• _Activity_
Copy verbatim the block of lines in the entries below whose first line contains "Designing a helical" and whose last line contains "A binder for". Leave out all other lines.
(Beginning of Exercise data)
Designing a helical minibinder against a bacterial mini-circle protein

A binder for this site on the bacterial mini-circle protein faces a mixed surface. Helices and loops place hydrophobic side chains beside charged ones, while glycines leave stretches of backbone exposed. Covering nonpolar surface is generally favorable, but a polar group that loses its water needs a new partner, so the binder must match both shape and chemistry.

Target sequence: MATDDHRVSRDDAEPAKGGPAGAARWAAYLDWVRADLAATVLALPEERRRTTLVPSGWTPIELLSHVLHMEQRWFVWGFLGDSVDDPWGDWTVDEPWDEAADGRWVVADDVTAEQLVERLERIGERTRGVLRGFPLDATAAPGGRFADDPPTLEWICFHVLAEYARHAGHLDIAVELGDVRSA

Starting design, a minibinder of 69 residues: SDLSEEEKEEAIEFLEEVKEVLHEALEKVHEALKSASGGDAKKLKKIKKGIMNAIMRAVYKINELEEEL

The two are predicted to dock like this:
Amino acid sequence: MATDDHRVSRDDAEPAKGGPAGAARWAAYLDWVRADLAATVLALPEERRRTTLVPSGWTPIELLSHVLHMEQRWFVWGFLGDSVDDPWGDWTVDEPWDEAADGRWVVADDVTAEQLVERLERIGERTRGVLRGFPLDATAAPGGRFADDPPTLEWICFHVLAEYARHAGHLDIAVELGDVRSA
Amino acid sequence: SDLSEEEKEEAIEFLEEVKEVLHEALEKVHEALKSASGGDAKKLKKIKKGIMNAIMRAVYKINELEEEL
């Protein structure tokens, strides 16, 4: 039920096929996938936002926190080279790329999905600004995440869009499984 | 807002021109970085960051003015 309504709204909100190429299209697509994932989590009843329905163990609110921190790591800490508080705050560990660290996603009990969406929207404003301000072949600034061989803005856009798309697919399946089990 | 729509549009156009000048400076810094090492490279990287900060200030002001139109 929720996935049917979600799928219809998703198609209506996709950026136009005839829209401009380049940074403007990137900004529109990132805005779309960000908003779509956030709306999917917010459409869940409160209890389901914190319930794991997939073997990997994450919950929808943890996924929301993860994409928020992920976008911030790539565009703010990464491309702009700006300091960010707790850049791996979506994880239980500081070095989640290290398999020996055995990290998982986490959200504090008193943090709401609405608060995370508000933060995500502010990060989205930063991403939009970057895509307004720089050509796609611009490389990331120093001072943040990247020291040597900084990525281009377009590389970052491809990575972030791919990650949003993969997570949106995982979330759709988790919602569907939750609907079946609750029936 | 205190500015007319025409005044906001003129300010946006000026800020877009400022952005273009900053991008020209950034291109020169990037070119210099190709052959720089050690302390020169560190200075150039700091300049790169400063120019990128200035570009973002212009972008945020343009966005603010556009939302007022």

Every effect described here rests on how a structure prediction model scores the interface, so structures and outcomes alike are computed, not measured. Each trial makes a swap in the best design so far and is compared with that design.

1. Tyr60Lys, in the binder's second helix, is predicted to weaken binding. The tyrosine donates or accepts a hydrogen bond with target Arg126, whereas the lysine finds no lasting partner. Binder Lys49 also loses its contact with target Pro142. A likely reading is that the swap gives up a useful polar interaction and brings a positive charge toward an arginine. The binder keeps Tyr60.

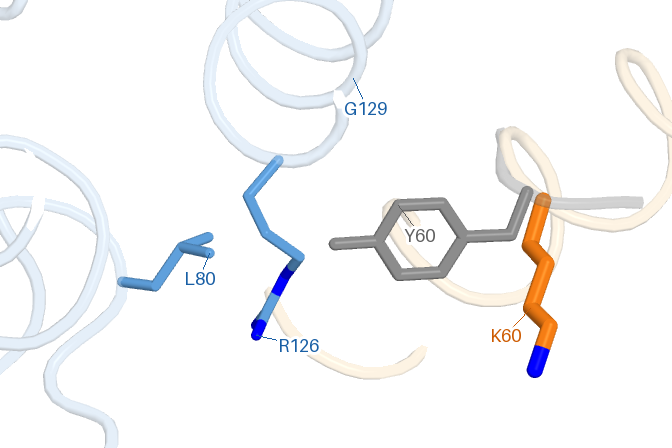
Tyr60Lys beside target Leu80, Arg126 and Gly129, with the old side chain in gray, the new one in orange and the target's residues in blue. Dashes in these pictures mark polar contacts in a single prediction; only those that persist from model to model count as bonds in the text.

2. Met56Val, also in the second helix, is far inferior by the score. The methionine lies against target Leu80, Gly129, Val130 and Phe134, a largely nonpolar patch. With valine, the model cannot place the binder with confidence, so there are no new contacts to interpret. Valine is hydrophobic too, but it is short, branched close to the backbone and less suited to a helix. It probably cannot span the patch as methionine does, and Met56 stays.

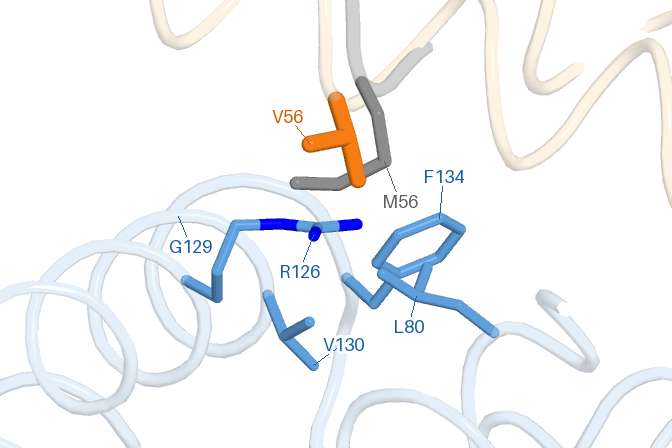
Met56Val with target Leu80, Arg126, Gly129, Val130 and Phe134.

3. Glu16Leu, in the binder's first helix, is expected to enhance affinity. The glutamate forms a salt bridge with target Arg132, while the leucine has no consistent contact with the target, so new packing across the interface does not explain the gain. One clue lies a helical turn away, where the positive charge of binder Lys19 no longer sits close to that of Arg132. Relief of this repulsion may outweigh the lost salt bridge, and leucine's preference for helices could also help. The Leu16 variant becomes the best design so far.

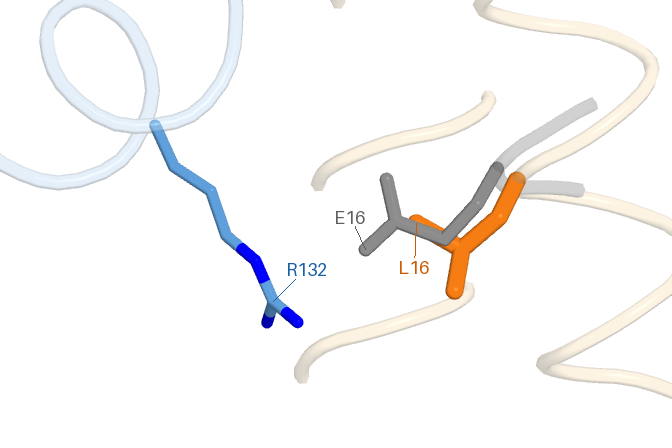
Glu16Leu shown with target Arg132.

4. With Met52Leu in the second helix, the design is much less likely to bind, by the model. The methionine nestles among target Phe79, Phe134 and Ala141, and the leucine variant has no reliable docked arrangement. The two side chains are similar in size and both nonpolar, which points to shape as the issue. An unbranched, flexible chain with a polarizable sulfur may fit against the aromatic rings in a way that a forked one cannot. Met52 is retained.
(End of Exercise data)
(Beginning of Exercise data)
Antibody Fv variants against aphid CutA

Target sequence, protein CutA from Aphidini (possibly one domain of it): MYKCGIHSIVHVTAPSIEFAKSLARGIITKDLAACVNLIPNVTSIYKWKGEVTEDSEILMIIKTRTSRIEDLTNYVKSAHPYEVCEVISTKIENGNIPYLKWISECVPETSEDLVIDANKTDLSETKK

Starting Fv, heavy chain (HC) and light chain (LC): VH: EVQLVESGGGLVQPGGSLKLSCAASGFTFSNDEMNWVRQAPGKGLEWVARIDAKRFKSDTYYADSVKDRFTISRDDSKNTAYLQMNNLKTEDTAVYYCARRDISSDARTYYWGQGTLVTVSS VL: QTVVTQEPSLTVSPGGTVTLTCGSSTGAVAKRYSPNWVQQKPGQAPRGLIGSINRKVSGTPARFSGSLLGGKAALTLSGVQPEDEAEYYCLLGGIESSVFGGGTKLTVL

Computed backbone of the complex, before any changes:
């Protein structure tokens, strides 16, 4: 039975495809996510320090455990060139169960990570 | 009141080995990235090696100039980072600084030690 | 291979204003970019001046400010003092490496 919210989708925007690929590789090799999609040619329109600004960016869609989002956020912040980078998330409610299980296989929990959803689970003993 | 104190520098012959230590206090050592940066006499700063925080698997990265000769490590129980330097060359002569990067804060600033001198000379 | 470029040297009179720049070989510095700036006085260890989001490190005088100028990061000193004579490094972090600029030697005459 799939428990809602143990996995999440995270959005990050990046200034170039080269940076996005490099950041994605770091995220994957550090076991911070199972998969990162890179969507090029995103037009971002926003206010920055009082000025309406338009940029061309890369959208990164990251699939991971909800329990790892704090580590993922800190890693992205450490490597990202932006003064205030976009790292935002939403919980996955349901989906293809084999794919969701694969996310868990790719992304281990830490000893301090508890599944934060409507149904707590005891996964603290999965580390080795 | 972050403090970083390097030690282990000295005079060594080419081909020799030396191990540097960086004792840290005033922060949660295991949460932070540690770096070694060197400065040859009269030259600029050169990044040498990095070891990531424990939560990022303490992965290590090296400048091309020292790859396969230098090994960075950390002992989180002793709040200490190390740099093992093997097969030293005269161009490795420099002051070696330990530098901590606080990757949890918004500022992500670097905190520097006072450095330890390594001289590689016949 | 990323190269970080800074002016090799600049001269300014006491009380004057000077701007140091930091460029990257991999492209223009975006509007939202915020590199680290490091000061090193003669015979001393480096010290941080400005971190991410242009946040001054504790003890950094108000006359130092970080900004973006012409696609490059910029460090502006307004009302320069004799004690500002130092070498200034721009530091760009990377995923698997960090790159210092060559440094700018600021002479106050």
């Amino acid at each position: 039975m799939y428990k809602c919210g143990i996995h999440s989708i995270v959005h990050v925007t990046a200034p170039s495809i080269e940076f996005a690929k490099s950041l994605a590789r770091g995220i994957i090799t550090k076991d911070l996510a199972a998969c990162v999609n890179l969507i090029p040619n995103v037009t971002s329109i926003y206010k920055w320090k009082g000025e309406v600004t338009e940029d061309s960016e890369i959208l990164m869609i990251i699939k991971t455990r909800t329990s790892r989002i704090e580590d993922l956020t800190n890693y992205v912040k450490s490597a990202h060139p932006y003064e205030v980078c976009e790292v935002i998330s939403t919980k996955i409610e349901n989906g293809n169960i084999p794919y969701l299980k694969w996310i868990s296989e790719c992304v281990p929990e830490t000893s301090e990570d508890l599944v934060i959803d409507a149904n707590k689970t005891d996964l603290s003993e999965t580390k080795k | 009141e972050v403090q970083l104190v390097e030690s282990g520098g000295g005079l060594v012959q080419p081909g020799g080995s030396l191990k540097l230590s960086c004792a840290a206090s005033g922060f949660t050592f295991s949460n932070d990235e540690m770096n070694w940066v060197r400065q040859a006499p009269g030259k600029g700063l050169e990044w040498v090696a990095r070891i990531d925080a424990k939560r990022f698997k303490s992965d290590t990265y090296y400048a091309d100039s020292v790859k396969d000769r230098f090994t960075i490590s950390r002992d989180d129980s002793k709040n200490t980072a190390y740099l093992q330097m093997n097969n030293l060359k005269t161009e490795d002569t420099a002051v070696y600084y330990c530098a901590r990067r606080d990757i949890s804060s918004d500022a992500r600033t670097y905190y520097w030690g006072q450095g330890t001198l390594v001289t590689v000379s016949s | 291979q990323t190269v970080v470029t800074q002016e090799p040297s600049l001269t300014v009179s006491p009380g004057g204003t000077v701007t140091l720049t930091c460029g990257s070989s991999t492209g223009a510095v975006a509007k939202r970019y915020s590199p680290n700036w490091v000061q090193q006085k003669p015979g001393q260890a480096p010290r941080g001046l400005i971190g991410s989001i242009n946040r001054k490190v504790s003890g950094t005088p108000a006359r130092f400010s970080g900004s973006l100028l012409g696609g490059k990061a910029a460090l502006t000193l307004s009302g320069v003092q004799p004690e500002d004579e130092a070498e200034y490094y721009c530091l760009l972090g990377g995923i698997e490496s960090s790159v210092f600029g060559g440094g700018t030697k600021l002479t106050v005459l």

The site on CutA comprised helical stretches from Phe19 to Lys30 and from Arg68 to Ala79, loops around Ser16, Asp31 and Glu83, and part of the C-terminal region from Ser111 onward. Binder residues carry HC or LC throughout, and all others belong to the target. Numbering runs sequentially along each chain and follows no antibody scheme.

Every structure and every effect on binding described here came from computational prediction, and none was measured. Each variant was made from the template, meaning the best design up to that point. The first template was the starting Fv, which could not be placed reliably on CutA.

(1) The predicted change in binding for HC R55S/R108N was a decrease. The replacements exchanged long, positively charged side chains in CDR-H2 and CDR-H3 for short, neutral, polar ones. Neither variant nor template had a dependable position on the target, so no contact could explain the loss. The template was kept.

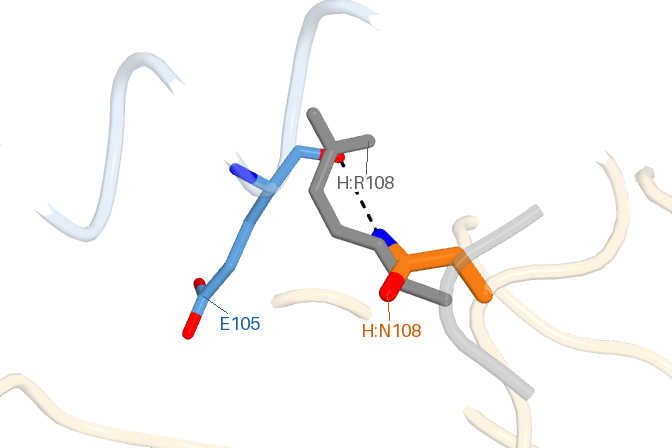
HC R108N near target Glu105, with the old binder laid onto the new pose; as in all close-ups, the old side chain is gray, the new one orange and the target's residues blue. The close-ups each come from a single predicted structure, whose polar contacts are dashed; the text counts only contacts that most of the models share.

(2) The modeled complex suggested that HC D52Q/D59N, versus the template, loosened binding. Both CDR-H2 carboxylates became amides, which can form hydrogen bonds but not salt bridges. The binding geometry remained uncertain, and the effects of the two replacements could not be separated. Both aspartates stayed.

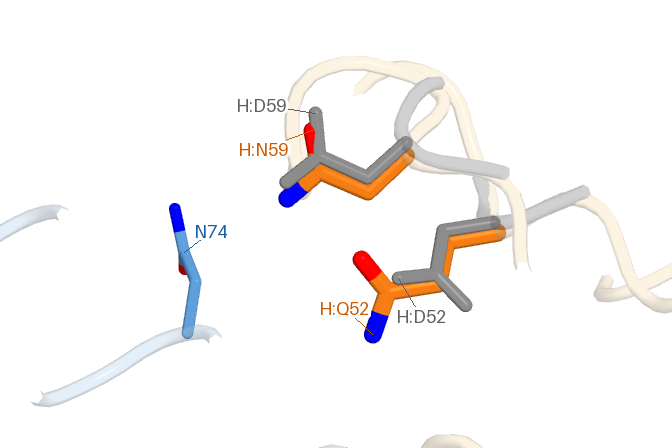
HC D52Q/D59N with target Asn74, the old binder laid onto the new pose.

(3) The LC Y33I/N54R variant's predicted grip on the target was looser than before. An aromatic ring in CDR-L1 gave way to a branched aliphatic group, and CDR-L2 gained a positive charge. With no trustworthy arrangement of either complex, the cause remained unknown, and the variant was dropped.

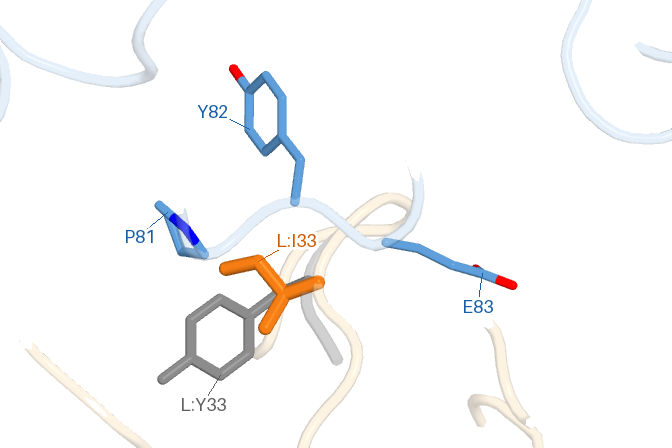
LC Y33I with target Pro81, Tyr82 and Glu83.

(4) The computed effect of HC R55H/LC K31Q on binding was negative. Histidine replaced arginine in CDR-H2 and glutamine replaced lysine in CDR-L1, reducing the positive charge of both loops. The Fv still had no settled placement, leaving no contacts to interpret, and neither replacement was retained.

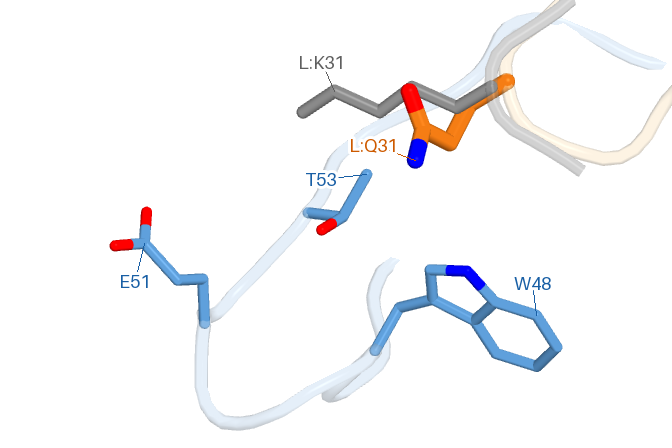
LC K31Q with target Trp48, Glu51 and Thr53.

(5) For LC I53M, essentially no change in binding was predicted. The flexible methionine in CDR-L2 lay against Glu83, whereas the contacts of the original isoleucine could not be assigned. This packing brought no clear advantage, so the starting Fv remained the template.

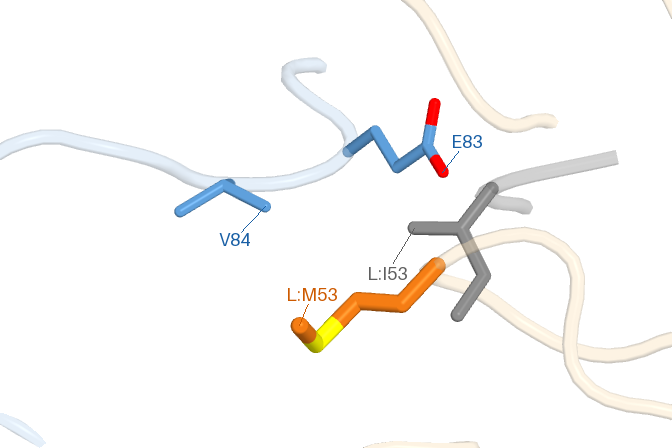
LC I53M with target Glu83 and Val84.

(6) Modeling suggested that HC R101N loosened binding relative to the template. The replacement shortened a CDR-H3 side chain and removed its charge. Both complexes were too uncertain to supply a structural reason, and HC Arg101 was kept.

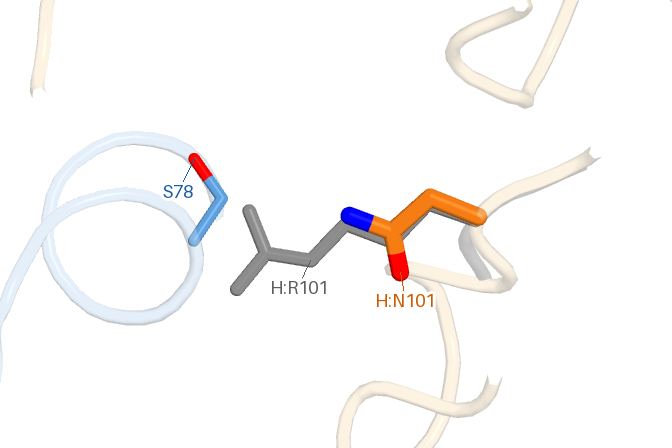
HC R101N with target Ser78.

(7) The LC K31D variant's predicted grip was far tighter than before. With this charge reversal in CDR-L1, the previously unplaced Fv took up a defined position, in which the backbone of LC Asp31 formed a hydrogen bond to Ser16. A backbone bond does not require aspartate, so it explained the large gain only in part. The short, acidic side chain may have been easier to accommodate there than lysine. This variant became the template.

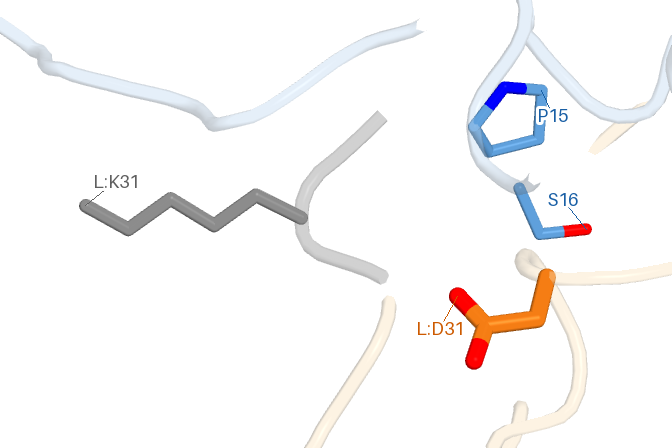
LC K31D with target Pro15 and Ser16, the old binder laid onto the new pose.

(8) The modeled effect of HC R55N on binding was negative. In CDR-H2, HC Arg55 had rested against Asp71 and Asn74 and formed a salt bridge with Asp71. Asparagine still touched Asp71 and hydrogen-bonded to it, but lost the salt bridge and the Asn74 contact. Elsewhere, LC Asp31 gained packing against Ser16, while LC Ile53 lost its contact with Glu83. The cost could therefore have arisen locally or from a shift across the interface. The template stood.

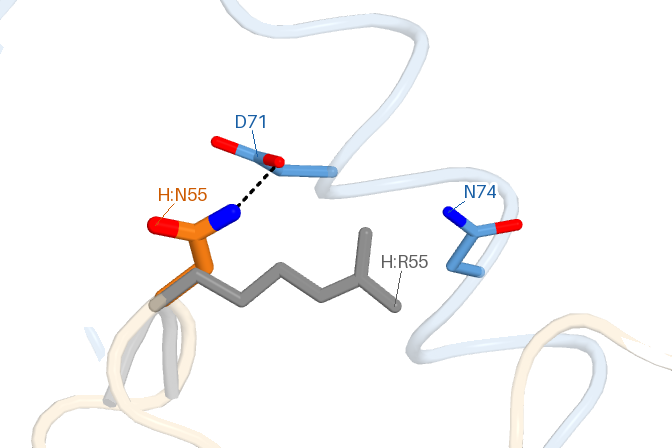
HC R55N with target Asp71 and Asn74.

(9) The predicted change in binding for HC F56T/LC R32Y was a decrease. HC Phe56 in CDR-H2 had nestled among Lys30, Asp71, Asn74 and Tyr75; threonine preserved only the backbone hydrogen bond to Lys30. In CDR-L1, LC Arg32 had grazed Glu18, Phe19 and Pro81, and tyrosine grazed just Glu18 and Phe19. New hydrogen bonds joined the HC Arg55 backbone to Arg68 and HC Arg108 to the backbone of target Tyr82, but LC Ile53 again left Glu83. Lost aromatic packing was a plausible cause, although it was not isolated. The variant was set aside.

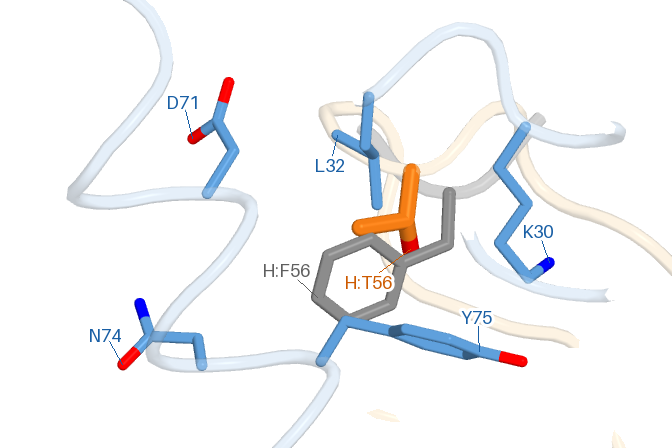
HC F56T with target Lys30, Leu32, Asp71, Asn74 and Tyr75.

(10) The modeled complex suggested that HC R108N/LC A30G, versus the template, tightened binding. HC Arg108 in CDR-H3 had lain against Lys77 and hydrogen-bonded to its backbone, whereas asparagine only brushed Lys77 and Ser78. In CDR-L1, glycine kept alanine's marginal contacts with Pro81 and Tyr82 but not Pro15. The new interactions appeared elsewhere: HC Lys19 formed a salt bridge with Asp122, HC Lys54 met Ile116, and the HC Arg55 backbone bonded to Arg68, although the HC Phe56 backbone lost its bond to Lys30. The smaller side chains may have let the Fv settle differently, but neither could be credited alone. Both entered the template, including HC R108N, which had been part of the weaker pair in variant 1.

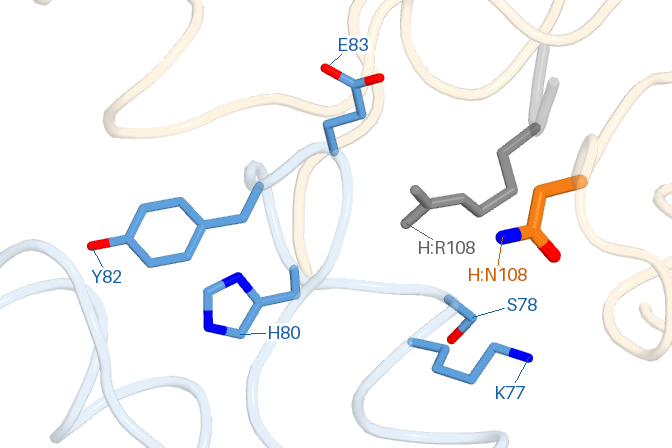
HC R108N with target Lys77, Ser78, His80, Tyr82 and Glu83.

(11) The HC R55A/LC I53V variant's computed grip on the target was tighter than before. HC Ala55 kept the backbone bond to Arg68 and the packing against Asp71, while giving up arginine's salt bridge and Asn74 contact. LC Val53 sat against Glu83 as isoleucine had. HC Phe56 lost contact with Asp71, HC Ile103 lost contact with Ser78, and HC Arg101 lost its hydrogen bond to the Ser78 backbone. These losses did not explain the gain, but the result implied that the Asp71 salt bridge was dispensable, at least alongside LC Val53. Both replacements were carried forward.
(End of Exercise data)
• _Answer space_
Designing a helical minibinder against a bacterial mini-circle protein

A binder for this site on the bacterial mini-circle protein faces a mixed surface. Helices and loops place hydrophobic side chains beside charged ones, while glycines leave stretches of backbone exposed. Covering nonpolar surface is generally favorable, but a polar group that loses its water needs a new partner, so the binder must match both shape and chemistry.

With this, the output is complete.